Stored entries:

::::::::

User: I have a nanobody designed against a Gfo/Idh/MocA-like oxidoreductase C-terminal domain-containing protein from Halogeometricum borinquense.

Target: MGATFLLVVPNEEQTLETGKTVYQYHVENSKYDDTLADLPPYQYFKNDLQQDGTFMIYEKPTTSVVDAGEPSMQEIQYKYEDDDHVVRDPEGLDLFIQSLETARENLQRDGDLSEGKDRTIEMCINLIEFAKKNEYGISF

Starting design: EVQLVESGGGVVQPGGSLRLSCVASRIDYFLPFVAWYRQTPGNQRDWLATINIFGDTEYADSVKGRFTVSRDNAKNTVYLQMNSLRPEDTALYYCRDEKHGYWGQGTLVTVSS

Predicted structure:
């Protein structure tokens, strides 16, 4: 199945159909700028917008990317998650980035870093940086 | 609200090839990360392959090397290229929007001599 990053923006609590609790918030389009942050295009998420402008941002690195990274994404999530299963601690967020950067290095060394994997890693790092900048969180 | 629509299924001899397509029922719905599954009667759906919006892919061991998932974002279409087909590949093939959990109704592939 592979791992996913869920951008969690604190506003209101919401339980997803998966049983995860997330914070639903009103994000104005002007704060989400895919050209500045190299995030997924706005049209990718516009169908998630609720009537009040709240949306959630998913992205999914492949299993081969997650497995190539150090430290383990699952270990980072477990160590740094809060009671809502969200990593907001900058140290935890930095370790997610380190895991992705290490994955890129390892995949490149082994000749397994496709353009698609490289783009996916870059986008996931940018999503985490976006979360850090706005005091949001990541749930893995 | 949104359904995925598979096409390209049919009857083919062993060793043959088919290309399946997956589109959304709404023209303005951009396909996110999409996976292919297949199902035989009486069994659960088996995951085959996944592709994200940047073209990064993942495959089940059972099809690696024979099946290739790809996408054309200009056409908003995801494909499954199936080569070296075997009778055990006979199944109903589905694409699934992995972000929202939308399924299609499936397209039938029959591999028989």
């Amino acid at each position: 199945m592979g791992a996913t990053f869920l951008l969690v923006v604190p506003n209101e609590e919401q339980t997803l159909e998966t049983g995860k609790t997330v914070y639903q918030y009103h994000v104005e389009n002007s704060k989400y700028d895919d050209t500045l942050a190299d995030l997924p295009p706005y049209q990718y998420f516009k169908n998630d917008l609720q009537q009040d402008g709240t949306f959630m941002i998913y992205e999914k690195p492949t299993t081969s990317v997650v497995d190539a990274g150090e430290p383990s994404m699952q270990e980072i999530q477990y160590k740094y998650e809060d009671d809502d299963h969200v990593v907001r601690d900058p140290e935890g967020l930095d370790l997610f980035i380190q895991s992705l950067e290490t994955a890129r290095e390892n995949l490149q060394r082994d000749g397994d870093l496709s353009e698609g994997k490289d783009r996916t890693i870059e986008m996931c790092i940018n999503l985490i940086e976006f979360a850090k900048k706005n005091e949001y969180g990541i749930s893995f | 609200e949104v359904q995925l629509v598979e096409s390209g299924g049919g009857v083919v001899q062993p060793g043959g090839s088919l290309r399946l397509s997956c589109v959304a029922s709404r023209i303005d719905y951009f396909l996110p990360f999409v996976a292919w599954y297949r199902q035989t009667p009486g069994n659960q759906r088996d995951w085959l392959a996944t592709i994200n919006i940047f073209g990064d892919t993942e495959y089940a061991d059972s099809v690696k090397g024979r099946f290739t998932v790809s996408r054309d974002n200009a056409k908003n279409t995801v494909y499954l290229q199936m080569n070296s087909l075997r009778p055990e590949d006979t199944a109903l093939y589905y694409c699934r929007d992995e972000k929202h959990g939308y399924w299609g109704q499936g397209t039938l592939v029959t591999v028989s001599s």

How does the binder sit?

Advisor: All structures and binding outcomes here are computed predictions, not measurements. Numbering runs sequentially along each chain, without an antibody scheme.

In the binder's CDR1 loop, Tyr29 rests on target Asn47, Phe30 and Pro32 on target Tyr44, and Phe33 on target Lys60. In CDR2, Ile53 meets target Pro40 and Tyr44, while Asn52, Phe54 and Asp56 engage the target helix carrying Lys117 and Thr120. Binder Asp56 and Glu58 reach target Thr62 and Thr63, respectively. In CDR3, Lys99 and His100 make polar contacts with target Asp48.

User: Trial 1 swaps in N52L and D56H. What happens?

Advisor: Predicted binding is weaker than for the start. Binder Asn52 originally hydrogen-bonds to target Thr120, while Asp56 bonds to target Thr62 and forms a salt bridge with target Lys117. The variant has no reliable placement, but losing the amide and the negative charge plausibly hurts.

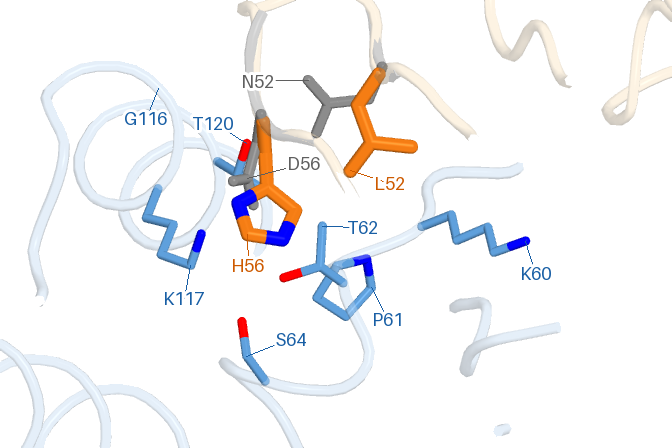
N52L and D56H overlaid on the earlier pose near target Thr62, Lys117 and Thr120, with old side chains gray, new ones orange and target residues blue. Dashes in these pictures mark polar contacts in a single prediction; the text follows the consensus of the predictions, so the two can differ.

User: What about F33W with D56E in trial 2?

::::::::

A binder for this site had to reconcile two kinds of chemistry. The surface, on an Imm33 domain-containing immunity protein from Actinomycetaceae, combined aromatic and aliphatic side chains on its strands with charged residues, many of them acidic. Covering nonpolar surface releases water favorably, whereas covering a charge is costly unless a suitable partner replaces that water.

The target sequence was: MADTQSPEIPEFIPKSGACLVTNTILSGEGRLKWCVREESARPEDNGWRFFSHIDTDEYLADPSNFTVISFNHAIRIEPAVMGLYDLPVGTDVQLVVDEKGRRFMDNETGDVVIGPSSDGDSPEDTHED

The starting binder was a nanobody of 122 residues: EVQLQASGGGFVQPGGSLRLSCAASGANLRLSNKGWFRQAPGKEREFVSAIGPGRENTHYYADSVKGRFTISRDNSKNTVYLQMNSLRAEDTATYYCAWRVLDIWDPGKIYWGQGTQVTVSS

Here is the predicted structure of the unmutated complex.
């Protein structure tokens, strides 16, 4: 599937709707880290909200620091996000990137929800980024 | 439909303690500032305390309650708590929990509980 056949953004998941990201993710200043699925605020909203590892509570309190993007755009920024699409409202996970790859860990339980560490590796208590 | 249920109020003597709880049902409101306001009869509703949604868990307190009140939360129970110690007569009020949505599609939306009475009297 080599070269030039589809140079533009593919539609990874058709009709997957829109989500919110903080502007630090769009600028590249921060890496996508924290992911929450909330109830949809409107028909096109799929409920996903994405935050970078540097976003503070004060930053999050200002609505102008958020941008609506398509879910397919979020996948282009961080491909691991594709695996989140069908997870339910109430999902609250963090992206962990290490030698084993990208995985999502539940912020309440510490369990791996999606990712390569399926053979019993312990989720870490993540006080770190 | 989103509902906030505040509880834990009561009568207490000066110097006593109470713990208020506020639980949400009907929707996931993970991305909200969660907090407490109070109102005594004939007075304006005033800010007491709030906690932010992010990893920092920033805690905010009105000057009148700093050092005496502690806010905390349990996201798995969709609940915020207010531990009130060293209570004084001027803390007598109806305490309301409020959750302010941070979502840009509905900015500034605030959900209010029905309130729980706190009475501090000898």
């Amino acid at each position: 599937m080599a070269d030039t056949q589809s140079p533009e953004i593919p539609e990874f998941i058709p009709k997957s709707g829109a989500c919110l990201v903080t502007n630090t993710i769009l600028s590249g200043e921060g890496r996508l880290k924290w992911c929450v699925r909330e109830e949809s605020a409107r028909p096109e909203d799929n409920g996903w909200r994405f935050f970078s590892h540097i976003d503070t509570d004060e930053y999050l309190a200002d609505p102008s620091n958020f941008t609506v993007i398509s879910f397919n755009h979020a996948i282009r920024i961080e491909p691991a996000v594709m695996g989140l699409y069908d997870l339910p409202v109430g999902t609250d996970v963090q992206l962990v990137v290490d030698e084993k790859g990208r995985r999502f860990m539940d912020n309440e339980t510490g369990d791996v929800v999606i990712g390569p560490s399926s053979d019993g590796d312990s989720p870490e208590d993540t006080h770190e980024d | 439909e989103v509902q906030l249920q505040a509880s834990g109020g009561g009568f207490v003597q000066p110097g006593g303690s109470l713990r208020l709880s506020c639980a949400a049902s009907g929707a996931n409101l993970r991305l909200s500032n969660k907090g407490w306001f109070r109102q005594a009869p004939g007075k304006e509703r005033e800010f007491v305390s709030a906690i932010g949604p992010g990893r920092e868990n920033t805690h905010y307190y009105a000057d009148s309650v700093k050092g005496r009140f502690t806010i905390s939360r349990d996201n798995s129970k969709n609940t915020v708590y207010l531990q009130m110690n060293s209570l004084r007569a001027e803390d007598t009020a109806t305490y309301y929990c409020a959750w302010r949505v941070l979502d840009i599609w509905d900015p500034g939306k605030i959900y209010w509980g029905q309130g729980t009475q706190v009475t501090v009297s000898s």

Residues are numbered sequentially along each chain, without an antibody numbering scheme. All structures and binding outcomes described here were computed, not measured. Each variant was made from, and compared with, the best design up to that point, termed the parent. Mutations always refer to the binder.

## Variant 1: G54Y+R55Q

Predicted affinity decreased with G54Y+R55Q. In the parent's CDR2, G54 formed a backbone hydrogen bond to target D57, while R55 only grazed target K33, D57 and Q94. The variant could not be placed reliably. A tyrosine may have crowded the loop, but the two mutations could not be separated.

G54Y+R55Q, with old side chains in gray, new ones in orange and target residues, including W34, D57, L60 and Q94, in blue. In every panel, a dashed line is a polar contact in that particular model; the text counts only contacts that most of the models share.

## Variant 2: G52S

::::::::

Wherever the string "scheme" occurs in the data, copy the line that holds it.

# [ANSWER BOX]
Advisor: All structures and binding outcomes here are computed predictions, not measurements. Numbering runs sequentially along each chain, without an antibody scheme.
Residues are numbered sequentially along each chain, without an antibody numbering scheme. All structures and binding outcomes described here were computed, not measured. Each variant was made from, and compared with, the best design up to that point, termed the parent. Mutations always refer to the binder.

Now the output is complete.